- _Try it_: A word-for-word copy of the listing is required, and it must contain no pictures.

- _Input data_:
::::::

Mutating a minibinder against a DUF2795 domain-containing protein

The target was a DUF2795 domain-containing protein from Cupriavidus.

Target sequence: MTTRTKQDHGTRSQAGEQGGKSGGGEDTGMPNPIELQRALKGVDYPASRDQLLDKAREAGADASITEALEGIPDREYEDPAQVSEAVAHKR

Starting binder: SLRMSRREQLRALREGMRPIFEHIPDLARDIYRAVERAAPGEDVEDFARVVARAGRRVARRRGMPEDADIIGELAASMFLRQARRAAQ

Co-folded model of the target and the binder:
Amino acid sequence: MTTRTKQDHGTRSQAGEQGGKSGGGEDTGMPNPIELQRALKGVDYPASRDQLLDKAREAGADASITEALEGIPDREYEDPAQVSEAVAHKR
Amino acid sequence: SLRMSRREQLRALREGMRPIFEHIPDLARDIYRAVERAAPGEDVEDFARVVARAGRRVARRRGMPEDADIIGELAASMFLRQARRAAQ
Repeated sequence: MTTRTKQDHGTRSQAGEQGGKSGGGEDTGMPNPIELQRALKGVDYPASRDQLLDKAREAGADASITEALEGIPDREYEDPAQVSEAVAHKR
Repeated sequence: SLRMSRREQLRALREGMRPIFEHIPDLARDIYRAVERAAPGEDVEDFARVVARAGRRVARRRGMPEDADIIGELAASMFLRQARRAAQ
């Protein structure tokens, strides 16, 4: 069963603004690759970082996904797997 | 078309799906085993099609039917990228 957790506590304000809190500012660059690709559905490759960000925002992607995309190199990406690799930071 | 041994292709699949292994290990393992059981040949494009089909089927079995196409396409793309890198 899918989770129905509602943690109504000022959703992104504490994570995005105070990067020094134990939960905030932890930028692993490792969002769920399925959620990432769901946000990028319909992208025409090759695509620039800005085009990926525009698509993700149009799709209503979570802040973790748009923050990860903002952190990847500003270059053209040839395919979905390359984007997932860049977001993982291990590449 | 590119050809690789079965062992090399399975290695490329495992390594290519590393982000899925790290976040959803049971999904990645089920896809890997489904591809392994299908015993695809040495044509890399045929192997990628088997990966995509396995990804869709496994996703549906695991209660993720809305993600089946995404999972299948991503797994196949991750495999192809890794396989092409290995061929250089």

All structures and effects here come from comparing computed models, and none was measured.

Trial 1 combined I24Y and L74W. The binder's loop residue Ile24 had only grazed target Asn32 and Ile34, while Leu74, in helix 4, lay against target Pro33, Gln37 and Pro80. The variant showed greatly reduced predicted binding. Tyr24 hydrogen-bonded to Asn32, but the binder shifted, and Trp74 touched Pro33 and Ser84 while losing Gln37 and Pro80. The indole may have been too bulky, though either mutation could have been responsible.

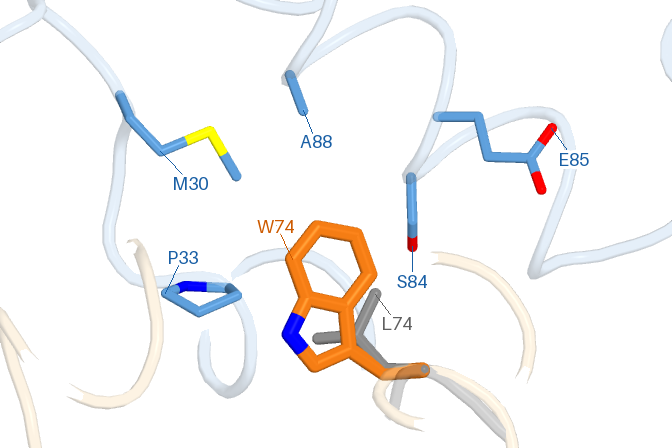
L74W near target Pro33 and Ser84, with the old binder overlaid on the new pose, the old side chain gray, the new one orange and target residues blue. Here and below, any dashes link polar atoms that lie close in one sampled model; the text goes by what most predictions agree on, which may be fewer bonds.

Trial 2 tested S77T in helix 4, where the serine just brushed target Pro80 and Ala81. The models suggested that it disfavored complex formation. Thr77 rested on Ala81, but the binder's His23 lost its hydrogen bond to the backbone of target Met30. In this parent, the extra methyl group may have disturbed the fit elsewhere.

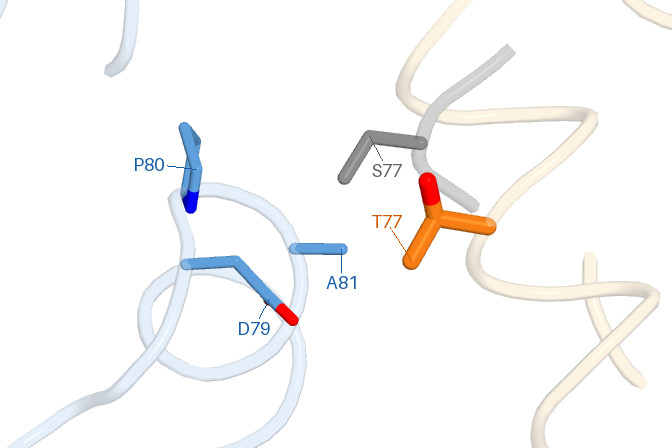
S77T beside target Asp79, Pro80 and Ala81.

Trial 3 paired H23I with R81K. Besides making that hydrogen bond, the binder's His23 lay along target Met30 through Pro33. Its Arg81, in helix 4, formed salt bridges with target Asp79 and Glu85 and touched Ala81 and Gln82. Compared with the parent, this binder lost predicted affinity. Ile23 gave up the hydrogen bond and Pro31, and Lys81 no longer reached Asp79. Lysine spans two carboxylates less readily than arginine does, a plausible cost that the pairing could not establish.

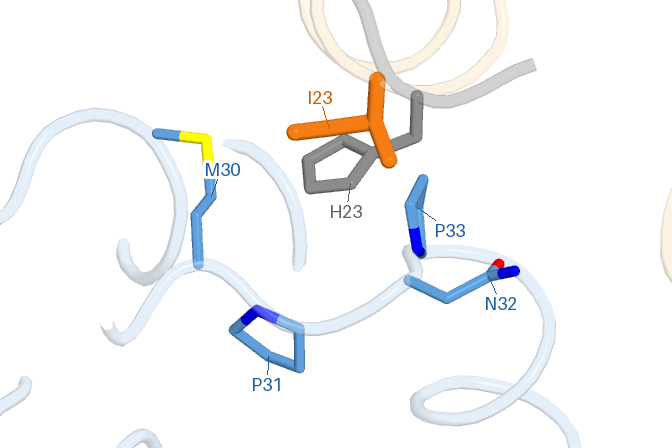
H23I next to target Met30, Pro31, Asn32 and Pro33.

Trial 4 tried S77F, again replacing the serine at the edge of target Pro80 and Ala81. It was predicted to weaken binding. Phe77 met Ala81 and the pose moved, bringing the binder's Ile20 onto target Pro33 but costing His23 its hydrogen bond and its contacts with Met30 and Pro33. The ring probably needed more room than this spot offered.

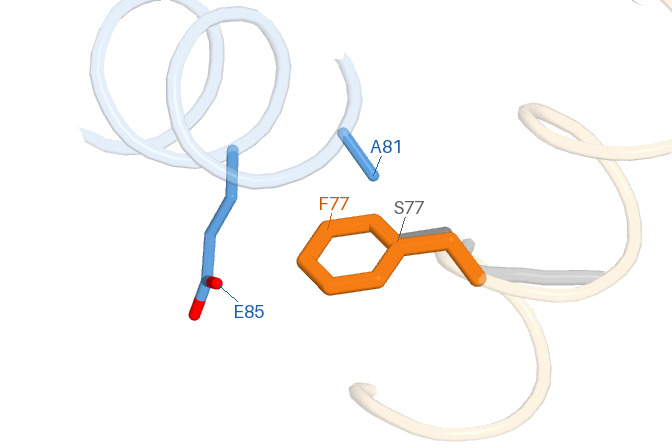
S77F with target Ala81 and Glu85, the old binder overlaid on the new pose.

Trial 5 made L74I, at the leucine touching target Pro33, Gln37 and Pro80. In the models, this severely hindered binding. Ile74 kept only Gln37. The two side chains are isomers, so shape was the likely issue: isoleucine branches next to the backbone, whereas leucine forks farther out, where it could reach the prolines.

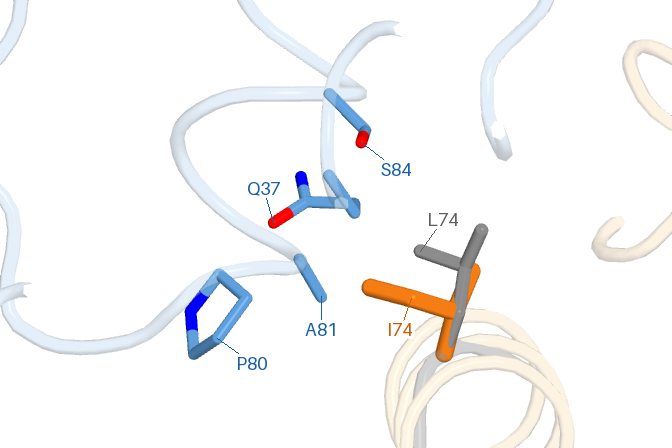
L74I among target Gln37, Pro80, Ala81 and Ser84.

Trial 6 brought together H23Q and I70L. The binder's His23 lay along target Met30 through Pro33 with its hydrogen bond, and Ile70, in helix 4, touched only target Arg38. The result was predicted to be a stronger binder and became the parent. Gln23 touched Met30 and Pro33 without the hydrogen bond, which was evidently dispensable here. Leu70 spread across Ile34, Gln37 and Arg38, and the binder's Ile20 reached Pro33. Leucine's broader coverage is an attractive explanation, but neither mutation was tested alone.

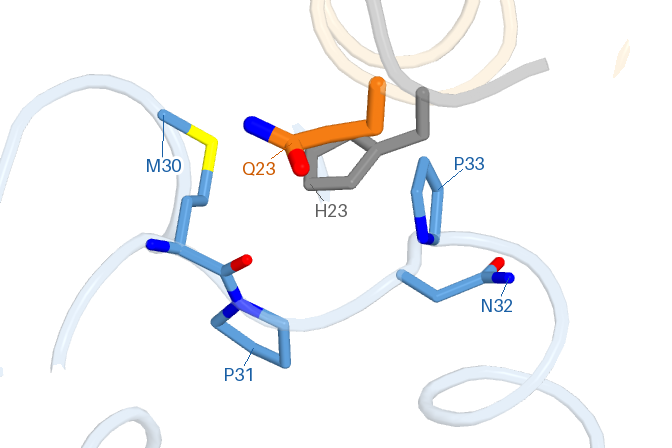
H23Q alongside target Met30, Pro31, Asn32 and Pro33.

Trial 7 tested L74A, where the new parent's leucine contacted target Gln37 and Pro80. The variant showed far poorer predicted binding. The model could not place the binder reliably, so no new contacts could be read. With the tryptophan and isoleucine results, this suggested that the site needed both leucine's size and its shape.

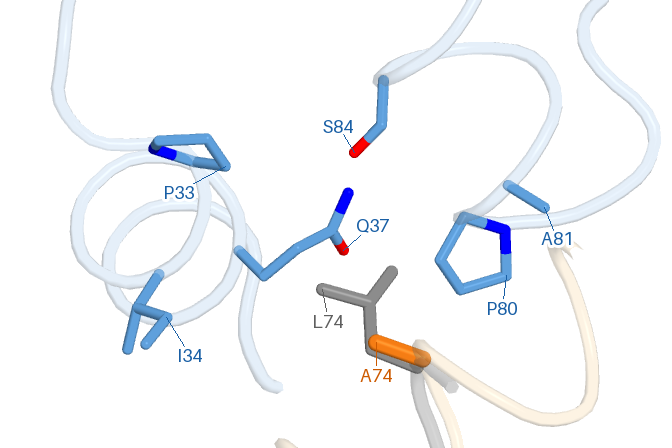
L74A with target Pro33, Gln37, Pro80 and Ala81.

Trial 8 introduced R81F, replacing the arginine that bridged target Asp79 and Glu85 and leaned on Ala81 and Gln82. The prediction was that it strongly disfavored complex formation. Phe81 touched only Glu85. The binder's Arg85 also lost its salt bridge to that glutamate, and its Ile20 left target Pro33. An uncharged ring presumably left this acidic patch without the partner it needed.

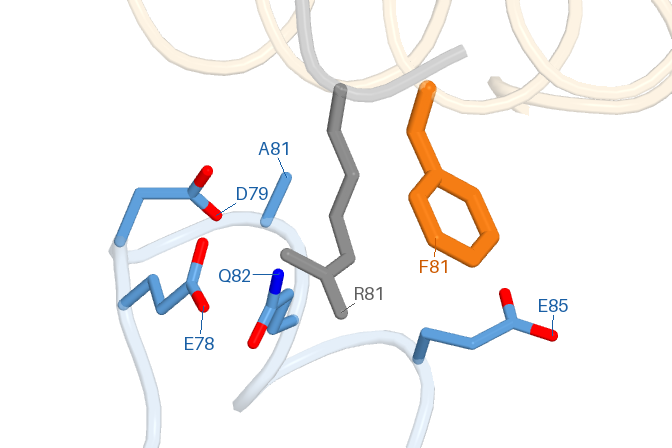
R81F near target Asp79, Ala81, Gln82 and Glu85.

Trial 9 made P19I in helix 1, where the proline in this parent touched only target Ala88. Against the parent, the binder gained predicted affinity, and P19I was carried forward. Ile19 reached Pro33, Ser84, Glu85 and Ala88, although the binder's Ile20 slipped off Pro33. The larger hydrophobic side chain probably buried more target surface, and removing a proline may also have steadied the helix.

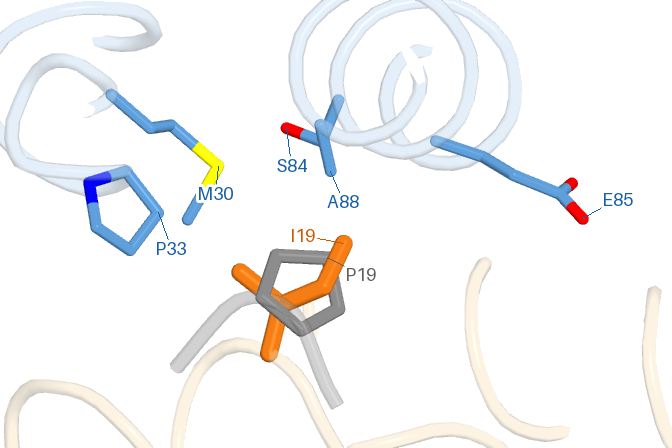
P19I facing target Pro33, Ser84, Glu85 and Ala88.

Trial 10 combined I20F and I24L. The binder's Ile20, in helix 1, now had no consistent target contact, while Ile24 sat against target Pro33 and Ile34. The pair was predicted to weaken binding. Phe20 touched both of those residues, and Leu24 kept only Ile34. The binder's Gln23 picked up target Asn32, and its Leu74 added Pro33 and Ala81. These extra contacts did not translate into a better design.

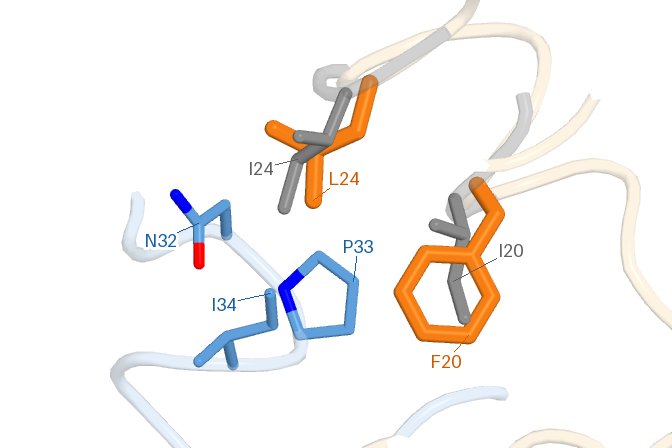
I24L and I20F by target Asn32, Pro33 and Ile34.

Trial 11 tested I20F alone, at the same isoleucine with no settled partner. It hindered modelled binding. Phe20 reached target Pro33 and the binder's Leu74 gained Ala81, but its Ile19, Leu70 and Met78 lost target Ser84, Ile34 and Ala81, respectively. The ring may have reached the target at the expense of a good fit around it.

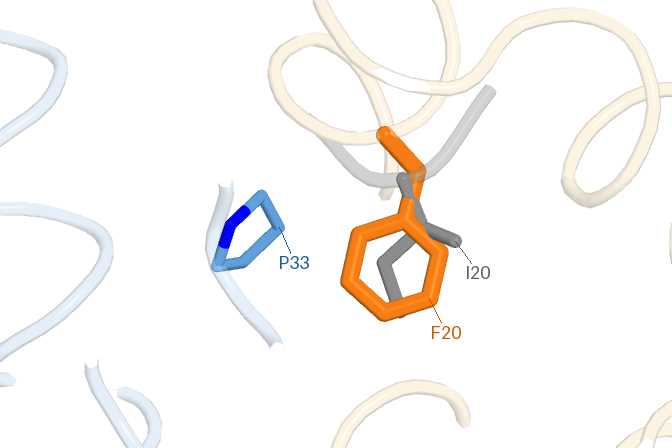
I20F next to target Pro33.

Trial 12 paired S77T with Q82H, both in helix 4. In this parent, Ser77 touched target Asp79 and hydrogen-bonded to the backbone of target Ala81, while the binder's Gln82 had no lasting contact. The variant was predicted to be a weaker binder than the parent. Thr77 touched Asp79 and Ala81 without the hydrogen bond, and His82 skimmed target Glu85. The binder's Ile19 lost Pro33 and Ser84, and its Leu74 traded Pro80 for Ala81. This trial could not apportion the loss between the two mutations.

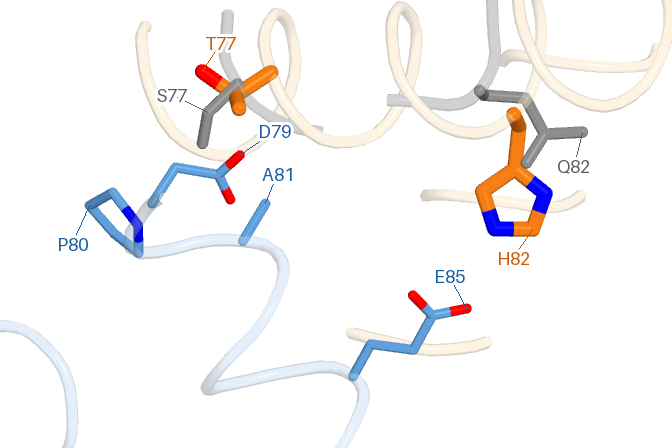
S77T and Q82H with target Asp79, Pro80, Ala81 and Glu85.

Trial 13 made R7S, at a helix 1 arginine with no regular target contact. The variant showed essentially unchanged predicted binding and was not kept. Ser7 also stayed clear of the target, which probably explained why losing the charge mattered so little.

::::::

- _Solution to this exercise_:
Mutating a minibinder against a DUF2795 domain-containing protein

The target was a DUF2795 domain-containing protein from Cupriavidus.

Target sequence: MTTRTKQDHGTRSQAGEQGGKSGGGEDTGMPNPIELQRALKGVDYPASRDQLLDKAREAGADASITEALEGIPDREYEDPAQVSEAVAHKR

Starting binder: SLRMSRREQLRALREGMRPIFEHIPDLARDIYRAVERAAPGEDVEDFARVVARAGRRVARRRGMPEDADIIGELAASMFLRQARRAAQ

Co-folded model of the target and the binder:
Amino acid sequence: MTTRTKQDHGTRSQAGEQGGKSGGGEDTGMPNPIELQRALKGVDYPASRDQLLDKAREAGADASITEALEGIPDREYEDPAQVSEAVAHKR
Amino acid sequence: SLRMSRREQLRALREGMRPIFEHIPDLARDIYRAVERAAPGEDVEDFARVVARAGRRVARRRGMPEDADIIGELAASMFLRQARRAAQ
Repeated sequence: MTTRTKQDHGTRSQAGEQGGKSGGGEDTGMPNPIELQRALKGVDYPASRDQLLDKAREAGADASITEALEGIPDREYEDPAQVSEAVAHKR
Repeated sequence: SLRMSRREQLRALREGMRPIFEHIPDLARDIYRAVERAAPGEDVEDFARVVARAGRRVARRRGMPEDADIIGELAASMFLRQARRAAQ
């Protein structure tokens, strides 16, 4: 069963603004690759970082996904797997 | 078309799906085993099609039917990228 957790506590304000809190500012660059690709559905490759960000925002992607995309190199990406690799930071 | 041994292709699949292994290990393992059981040949494009089909089927079995196409396409793309890198 899918989770129905509602943690109504000022959703992104504490994570995005105070990067020094134990939960905030932890930028692993490792969002769920399925959620990432769901946000990028319909992208025409090759695509620039800005085009990926525009698509993700149009799709209503979570802040973790748009923050990860903002952190990847500003270059053209040839395919979905390359984007997932860049977001993982291990590449 | 590119050809690789079965062992090399399975290695490329495992390594290519590393982000899925790290976040959803049971999904990645089920896809890997489904591809392994299908015993695809040495044509890399045929192997990628088997990966995509396995990804869709496994996703549906695991209660993720809305993600089946995404999972299948991503797994196949991750495999192809890794396989092409290995061929250089």

All structures and effects here come from comparing computed models, and none was measured.

Trial 1 combined I24Y and L74W. The binder's loop residue Ile24 had only grazed target Asn32 and Ile34, while Leu74, in helix 4, lay against target Pro33, Gln37 and Pro80. The variant showed greatly reduced predicted binding. Tyr24 hydrogen-bonded to Asn32, but the binder shifted, and Trp74 touched Pro33 and Ser84 while losing Gln37 and Pro80. The indole may have been too bulky, though either mutation could have been responsible.

L74W near target Pro33 and Ser84, with the old binder overlaid on the new pose, the old side chain gray, the new one orange and target residues blue. Here and below, any dashes link polar atoms that lie close in one sampled model; the text goes by what most predictions agree on, which may be fewer bonds.

Trial 2 tested S77T in helix 4, where the serine just brushed target Pro80 and Ala81. The models suggested that it disfavored complex formation. Thr77 rested on Ala81, but the binder's His23 lost its hydrogen bond to the backbone of target Met30. In this parent, the extra methyl group may have disturbed the fit elsewhere.

S77T beside target Asp79, Pro80 and Ala81.

Trial 3 paired H23I with R81K. Besides making that hydrogen bond, the binder's His23 lay along target Met30 through Pro33. Its Arg81, in helix 4, formed salt bridges with target Asp79 and Glu85 and touched Ala81 and Gln82. Compared with the parent, this binder lost predicted affinity. Ile23 gave up the hydrogen bond and Pro31, and Lys81 no longer reached Asp79. Lysine spans two carboxylates less readily than arginine does, a plausible cost that the pairing could not establish.

H23I next to target Met30, Pro31, Asn32 and Pro33.

Trial 4 tried S77F, again replacing the serine at the edge of target Pro80 and Ala81. It was predicted to weaken binding. Phe77 met Ala81 and the pose moved, bringing the binder's Ile20 onto target Pro33 but costing His23 its hydrogen bond and its contacts with Met30 and Pro33. The ring probably needed more room than this spot offered.

S77F with target Ala81 and Glu85, the old binder overlaid on the new pose.

Trial 5 made L74I, at the leucine touching target Pro33, Gln37 and Pro80. In the models, this severely hindered binding. Ile74 kept only Gln37. The two side chains are isomers, so shape was the likely issue: isoleucine branches next to the backbone, whereas leucine forks farther out, where it could reach the prolines.

L74I among target Gln37, Pro80, Ala81 and Ser84.

Trial 6 brought together H23Q and I70L. The binder's His23 lay along target Met30 through Pro33 with its hydrogen bond, and Ile70, in helix 4, touched only target Arg38. The result was predicted to be a stronger binder and became the parent. Gln23 touched Met30 and Pro33 without the hydrogen bond, which was evidently dispensable here. Leu70 spread across Ile34, Gln37 and Arg38, and the binder's Ile20 reached Pro33. Leucine's broader coverage is an attractive explanation, but neither mutation was tested alone.

H23Q alongside target Met30, Pro31, Asn32 and Pro33.

Trial 7 tested L74A, where the new parent's leucine contacted target Gln37 and Pro80. The variant showed far poorer predicted binding. The model could not place the binder reliably, so no new contacts could be read. With the tryptophan and isoleucine results, this suggested that the site needed both leucine's size and its shape.

L74A with target Pro33, Gln37, Pro80 and Ala81.

Trial 8 introduced R81F, replacing the arginine that bridged target Asp79 and Glu85 and leaned on Ala81 and Gln82. The prediction was that it strongly disfavored complex formation. Phe81 touched only Glu85. The binder's Arg85 also lost its salt bridge to that glutamate, and its Ile20 left target Pro33. An uncharged ring presumably left this acidic patch without the partner it needed.

R81F near target Asp79, Ala81, Gln82 and Glu85.

Trial 9 made P19I in helix 1, where the proline in this parent touched only target Ala88. Against the parent, the binder gained predicted affinity, and P19I was carried forward. Ile19 reached Pro33, Ser84, Glu85 and Ala88, although the binder's Ile20 slipped off Pro33. The larger hydrophobic side chain probably buried more target surface, and removing a proline may also have steadied the helix.

P19I facing target Pro33, Ser84, Glu85 and Ala88.

Trial 10 combined I20F and I24L. The binder's Ile20, in helix 1, now had no consistent target contact, while Ile24 sat against target Pro33 and Ile34. The pair was predicted to weaken binding. Phe20 touched both of those residues, and Leu24 kept only Ile34. The binder's Gln23 picked up target Asn32, and its Leu74 added Pro33 and Ala81. These extra contacts did not translate into a better design.

I24L and I20F by target Asn32, Pro33 and Ile34.

Trial 11 tested I20F alone, at the same isoleucine with no settled partner. It hindered modelled binding. Phe20 reached target Pro33 and the binder's Leu74 gained Ala81, but its Ile19, Leu70 and Met78 lost target Ser84, Ile34 and Ala81, respectively. The ring may have reached the target at the expense of a good fit around it.

I20F next to target Pro33.

Trial 12 paired S77T with Q82H, both in helix 4. In this parent, Ser77 touched target Asp79 and hydrogen-bonded to the backbone of target Ala81, while the binder's Gln82 had no lasting contact. The variant was predicted to be a weaker binder than the parent. Thr77 touched Asp79 and Ala81 without the hydrogen bond, and His82 skimmed target Glu85. The binder's Ile19 lost Pro33 and Ser84, and its Leu74 traded Pro80 for Ala81. This trial could not apportion the loss between the two mutations.

S77T and Q82H with target Asp79, Pro80, Ala81 and Glu85.

Trial 13 made R7S, at a helix 1 arginine with no regular target contact. The variant showed essentially unchanged predicted binding and was not kept. Ser7 also stayed clear of the target, which probably explained why losing the charge mattered so little.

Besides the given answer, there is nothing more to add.